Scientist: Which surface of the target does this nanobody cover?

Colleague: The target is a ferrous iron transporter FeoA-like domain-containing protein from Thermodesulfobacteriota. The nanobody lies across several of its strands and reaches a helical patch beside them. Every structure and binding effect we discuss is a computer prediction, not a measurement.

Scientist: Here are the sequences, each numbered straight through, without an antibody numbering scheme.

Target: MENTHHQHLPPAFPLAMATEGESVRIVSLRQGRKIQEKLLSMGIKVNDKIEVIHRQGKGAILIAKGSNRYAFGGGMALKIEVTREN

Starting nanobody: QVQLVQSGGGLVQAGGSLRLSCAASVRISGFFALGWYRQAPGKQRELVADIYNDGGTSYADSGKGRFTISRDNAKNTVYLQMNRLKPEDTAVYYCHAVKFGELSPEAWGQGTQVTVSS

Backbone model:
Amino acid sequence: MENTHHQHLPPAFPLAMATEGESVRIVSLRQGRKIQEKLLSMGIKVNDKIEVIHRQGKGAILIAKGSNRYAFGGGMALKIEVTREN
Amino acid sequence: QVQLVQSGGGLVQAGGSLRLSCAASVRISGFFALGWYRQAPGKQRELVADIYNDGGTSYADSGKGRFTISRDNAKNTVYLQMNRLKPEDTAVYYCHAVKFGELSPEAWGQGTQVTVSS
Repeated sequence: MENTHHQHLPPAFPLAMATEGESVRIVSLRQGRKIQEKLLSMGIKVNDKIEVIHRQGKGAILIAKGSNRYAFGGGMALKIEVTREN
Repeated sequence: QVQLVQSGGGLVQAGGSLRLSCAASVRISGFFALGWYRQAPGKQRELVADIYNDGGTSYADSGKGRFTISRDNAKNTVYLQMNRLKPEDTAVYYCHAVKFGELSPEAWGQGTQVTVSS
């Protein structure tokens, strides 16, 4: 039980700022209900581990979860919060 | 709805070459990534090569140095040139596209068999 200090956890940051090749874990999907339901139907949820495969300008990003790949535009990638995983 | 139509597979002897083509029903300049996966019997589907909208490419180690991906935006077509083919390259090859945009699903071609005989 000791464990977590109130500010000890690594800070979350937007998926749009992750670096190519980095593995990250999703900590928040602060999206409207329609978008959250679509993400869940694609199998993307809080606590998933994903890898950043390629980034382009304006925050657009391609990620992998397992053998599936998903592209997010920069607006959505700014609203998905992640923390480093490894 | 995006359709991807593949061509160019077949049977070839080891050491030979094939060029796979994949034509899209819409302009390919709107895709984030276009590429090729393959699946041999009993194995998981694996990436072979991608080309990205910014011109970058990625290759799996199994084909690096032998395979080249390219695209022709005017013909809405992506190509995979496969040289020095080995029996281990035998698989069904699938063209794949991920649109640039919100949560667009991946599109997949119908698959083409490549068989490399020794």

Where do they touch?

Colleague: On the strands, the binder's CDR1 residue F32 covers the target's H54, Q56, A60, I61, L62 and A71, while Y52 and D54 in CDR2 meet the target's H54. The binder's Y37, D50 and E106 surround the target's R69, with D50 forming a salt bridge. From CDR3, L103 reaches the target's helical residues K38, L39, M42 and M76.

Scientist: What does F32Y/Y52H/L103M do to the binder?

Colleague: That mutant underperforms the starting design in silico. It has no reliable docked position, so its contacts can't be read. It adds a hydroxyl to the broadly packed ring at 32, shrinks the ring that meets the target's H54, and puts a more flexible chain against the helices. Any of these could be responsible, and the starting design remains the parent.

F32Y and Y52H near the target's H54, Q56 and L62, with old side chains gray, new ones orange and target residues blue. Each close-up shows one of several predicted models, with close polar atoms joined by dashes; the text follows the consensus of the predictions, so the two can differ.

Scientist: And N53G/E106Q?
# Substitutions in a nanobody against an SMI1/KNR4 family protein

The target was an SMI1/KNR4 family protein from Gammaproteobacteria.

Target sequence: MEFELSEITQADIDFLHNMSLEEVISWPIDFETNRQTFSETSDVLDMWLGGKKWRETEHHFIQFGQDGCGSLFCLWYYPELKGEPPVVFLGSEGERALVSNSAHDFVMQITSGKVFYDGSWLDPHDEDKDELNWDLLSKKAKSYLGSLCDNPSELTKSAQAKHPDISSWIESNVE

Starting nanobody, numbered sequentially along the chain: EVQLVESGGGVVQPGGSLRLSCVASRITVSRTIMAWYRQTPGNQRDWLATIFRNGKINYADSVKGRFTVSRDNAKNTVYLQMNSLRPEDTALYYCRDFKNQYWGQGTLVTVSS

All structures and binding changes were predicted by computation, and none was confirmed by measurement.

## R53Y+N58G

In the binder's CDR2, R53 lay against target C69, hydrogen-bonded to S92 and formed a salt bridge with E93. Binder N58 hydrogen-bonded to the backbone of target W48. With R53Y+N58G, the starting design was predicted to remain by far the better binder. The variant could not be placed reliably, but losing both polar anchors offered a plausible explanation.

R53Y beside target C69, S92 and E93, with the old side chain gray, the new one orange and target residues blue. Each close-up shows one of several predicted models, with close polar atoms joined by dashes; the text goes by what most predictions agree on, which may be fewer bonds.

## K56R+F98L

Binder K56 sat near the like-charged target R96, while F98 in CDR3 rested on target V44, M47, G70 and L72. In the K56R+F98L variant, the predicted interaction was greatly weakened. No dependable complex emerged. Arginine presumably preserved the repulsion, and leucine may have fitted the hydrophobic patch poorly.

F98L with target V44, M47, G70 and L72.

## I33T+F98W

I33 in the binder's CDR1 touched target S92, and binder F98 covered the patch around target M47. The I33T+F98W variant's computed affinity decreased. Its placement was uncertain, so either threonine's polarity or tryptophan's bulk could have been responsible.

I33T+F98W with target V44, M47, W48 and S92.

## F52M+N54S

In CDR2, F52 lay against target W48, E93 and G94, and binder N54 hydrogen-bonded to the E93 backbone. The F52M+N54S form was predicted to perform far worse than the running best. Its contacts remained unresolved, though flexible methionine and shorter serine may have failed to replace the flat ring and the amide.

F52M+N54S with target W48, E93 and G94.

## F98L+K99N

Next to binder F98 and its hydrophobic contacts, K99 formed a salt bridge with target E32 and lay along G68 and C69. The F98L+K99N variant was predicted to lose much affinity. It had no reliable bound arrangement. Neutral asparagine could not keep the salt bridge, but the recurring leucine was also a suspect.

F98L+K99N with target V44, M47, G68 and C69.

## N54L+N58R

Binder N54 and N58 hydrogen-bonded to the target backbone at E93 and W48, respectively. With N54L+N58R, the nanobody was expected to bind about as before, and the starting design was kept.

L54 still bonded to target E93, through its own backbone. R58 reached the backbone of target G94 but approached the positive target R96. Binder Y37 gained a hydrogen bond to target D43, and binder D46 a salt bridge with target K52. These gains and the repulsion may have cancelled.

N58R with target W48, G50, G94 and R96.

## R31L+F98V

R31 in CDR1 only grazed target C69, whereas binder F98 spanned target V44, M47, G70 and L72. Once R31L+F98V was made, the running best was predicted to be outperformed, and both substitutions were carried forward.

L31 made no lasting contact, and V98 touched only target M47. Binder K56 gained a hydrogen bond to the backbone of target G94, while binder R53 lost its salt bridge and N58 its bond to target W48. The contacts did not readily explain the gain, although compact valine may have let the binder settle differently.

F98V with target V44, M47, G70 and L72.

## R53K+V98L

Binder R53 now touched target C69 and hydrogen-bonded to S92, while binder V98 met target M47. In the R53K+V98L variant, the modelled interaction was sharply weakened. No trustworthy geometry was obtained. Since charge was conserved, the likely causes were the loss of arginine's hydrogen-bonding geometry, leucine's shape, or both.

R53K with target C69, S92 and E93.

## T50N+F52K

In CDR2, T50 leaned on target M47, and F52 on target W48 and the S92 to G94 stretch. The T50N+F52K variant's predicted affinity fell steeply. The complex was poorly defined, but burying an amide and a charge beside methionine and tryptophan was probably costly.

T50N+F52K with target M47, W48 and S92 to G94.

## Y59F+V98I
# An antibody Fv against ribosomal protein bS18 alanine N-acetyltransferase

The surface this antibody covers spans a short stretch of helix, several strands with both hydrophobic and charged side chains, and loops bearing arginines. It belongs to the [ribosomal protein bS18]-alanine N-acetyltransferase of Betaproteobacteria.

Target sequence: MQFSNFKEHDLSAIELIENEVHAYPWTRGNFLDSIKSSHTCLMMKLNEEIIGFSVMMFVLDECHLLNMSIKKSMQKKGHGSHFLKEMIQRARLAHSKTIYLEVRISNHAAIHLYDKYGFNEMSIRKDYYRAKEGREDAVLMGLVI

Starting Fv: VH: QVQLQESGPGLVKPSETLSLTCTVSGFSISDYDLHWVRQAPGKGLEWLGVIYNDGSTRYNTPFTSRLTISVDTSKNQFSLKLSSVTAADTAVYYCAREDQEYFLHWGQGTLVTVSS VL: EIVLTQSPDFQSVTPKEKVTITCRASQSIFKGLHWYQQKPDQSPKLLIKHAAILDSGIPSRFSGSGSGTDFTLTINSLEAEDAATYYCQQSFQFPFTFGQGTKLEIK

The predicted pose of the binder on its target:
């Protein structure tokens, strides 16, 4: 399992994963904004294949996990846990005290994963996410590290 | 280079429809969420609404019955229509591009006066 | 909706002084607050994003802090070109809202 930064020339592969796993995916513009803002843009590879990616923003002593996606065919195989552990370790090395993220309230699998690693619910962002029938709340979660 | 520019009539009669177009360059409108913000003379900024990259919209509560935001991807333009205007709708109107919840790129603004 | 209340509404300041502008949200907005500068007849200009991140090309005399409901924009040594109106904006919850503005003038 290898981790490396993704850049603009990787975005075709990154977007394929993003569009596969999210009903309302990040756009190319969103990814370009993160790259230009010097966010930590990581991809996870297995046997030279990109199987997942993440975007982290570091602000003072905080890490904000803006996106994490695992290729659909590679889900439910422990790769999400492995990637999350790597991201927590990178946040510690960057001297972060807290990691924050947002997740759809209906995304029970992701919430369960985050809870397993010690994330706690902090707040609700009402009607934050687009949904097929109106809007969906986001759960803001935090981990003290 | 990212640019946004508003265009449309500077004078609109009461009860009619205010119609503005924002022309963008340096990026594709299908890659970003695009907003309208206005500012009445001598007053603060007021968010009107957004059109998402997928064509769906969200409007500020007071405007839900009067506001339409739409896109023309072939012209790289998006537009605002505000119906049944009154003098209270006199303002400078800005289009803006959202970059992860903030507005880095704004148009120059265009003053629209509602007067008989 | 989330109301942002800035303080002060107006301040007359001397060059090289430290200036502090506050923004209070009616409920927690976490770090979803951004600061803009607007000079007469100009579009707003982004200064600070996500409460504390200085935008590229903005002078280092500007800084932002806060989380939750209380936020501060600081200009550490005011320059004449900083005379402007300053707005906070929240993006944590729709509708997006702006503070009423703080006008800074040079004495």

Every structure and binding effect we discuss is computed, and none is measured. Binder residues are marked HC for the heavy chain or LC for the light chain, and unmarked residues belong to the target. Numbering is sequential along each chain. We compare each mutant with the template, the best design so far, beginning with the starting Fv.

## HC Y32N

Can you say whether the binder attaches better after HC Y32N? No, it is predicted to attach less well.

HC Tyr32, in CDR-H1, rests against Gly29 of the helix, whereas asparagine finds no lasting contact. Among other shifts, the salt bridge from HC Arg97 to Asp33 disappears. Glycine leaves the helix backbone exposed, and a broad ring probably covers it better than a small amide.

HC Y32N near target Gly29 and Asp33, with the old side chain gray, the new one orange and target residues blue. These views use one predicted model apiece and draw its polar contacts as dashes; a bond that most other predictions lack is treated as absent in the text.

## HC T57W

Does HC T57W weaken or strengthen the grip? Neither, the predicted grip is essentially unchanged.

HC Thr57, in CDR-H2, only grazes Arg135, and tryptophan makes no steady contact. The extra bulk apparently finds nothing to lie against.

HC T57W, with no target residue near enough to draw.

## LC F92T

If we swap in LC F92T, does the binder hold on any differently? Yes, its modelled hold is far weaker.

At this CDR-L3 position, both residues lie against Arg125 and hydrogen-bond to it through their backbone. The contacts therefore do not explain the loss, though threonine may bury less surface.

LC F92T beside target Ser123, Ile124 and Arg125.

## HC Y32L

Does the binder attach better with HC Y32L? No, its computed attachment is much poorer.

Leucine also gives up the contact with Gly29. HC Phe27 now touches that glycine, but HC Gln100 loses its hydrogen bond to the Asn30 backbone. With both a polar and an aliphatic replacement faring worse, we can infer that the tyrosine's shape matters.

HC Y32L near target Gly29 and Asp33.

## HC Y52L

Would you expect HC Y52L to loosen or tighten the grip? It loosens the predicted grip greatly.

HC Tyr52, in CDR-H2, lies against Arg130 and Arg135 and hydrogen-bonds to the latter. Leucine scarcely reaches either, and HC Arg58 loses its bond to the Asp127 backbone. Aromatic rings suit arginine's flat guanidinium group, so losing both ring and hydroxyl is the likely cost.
────────────────────────────────────────
Directions for this task ▸ Whatever else the listing above holds, retype exactly only the lines from the one containing "All structures and" to the one containing "## F52M+N54S", both ends kept.

Answer section ▸
All structures and binding changes were predicted by computation, and none was confirmed by measurement.

## R53Y+N58G

In the binder's CDR2, R53 lay against target C69, hydrogen-bonded to S92 and formed a salt bridge with E93. Binder N58 hydrogen-bonded to the backbone of target W48. With R53Y+N58G, the starting design was predicted to remain by far the better binder. The variant could not be placed reliably, but losing both polar anchors offered a plausible explanation.

R53Y beside target C69, S92 and E93, with the old side chain gray, the new one orange and target residues blue. Each close-up shows one of several predicted models, with close polar atoms joined by dashes; the text goes by what most predictions agree on, which may be fewer bonds.

## K56R+F98L

Binder K56 sat near the like-charged target R96, while F98 in CDR3 rested on target V44, M47, G70 and L72. In the K56R+F98L variant, the predicted interaction was greatly weakened. No dependable complex emerged. Arginine presumably preserved the repulsion, and leucine may have fitted the hydrophobic patch poorly.

F98L with target V44, M47, G70 and L72.

## I33T+F98W

I33 in the binder's CDR1 touched target S92, and binder F98 covered the patch around target M47. The I33T+F98W variant's computed affinity decreased. Its placement was uncertain, so either threonine's polarity or tryptophan's bulk could have been responsible.

I33T+F98W with target V44, M47, W48 and S92.

## F52M+N54S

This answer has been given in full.